I had feared that three movies in one day might amount to sensory overload, but there was ample time between films not merely to stretch but also to step out for a walk and explore the town. During my stay Aspen was blessedly off-season and momentarily affordable. My room at the Hotel Aspen went for one-third the usual rate of $360, and the restaurant across from the opera house, Caffe Torino, had crossed out its summer menu prices and replaced them with new figures 25% lower. And the hikes, as always, were free.

The next day Thielen shifted genres by showing two contemporary documentaries. The first, OT, told of inner-city students in Compton, Calif., struggling to stage Thornton Wilder's Our Town at their high school, where no play had been performed in 24 years. The second, Tribute, followed the fortunes of so-called tribute bands, which imitate a single group like Kiss or Queen right down to their makeup and stage antics, even though members of the tribute bands are typically middle-aged guys with day jobs and mortgages.

Both directors were first-timers, and both were at the festival to promote their films. After Scott Kennedy, the director of OT, finished answering questions from the audience, he set up shop in the lobby to sell i love compton T-shirts. Kennedy shot the film in 2000 and spent the next 18 months editing, a period he described to me as "like living in a box." OT won Best Documentary at the Los Angeles film festival, and it would do the same at Aspen, but Kennedy had yet to find a distributor for it.

Rich Fox, the director of Tribute, was in a similar situation, though he had spent five years making his picture. Audiences loved it, but to release the movie commercially a distributor would have to pay hefty sums on the rights to all those Kiss and Queen songs in the soundtrack, and no one had yet committed.

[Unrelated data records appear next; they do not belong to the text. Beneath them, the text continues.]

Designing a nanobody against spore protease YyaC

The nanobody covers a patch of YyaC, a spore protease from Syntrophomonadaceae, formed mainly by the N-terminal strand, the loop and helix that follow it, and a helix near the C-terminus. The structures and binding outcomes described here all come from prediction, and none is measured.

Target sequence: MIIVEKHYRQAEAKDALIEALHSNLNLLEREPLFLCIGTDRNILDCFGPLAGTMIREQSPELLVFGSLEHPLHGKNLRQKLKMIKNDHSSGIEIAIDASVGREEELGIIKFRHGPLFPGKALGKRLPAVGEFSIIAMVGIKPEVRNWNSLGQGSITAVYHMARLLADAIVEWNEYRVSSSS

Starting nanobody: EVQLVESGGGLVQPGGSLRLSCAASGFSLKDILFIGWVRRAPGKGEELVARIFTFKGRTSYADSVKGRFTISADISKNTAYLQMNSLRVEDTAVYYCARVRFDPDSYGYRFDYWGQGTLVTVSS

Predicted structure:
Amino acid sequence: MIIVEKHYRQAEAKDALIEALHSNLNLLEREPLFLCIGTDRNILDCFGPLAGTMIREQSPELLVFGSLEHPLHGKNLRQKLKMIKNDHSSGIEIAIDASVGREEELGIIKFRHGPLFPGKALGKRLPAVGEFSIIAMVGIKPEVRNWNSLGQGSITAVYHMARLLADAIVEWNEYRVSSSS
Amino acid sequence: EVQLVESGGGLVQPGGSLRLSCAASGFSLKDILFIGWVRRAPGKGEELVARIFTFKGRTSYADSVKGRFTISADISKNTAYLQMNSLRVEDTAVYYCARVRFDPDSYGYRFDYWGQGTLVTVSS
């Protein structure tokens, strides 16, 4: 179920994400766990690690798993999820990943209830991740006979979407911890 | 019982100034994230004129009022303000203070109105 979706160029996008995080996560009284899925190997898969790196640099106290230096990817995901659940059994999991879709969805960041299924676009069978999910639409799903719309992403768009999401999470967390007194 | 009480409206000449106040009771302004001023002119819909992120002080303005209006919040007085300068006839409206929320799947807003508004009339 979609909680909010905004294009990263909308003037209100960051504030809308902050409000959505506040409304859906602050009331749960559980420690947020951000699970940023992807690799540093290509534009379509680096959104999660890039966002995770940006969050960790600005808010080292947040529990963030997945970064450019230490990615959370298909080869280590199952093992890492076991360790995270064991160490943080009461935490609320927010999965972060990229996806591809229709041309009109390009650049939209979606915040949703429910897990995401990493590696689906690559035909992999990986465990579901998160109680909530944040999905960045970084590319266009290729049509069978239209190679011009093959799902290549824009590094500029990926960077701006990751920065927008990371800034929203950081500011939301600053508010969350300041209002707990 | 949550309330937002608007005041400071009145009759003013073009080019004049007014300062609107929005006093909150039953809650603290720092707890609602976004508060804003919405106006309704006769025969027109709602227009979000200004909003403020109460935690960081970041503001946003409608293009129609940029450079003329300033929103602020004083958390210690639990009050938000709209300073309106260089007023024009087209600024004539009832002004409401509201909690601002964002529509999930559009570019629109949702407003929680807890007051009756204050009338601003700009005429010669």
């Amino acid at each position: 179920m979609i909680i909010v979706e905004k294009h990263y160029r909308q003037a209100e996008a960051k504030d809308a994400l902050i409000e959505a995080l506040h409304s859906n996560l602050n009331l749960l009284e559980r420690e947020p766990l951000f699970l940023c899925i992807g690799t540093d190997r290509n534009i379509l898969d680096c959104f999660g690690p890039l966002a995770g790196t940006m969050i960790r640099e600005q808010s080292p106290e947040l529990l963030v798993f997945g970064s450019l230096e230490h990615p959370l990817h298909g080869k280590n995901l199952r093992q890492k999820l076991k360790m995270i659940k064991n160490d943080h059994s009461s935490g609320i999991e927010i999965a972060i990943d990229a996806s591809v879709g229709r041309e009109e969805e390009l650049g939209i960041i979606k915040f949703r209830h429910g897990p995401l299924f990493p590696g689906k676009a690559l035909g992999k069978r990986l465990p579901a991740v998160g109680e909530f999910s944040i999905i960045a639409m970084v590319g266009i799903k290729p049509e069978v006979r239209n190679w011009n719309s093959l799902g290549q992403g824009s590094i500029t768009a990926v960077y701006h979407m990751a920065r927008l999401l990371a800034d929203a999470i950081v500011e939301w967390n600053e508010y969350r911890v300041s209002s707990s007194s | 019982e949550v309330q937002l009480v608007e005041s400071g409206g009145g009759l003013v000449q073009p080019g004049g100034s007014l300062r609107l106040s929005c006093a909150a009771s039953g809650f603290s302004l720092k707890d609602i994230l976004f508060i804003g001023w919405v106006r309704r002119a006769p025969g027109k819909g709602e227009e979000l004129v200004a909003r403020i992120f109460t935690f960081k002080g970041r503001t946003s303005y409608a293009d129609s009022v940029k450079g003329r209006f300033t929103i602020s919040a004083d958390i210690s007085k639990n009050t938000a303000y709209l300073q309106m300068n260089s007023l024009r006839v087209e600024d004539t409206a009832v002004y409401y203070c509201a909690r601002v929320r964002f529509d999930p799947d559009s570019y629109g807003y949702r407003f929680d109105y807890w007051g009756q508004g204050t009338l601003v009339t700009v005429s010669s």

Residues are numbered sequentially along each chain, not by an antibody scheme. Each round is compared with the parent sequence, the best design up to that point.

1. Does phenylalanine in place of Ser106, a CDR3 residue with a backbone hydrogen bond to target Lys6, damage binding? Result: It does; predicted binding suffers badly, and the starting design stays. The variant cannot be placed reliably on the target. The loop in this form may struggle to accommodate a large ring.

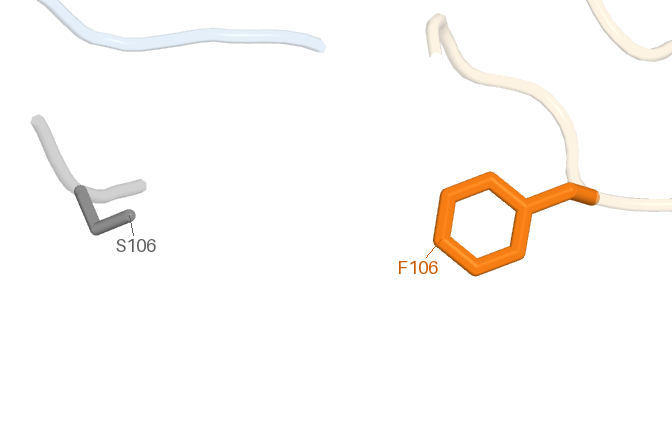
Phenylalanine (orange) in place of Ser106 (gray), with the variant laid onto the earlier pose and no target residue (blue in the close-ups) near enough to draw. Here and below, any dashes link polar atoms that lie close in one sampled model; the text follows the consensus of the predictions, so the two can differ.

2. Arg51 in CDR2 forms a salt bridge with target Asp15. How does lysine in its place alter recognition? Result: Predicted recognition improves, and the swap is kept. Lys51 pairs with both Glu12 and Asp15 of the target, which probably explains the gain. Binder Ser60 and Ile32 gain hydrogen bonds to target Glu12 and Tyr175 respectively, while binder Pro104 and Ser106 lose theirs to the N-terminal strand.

True to its trademark of balancing youth and established star power, the Aspen festival paid tribute to Sidney Pollack this year for a long Hollywood career in which he directed 18 films, produced 30, and acted in eight. Pollack jetted in for the occasion, piloting his own plane, and took the opera house stage in a black leather jacket, jeans, and cowboy boots. After a video of clips from his greatest hits, such as Tootsie and Out of Africa, Pollack took questions and told stories about how he got his start 40 years ago by directing TV Westerns for $75 a week.

Afterward, at a $100-a-plate dinner, Pollack was surrounded by Aspen's culture mavens, while I sat at a nearby table with Scott Kennedy of OT (who, I couldn't help noticing, piled his plate high with food from the buffet line, perhaps as insurance). Kennedy had been working on music videos and commercials for ten years now, and OT was his effort to break out. "It's hard to make the next step," he said. "It's very hard to get the man to open up the wallet."

That was probably the essential film festival experience--a legend at one table telling stories to admirers, while 15 feet away a hopeful upstart with a labor of love and no distribution deal loads up on free food. After dinner, as Kennedy and I left the warmth of the restaurant, I wished him luck. I was weary after having already watched two films that day, but down the block the well-lit opera house beckoned. The late show was about to start, and there was one more movie I wanted to see.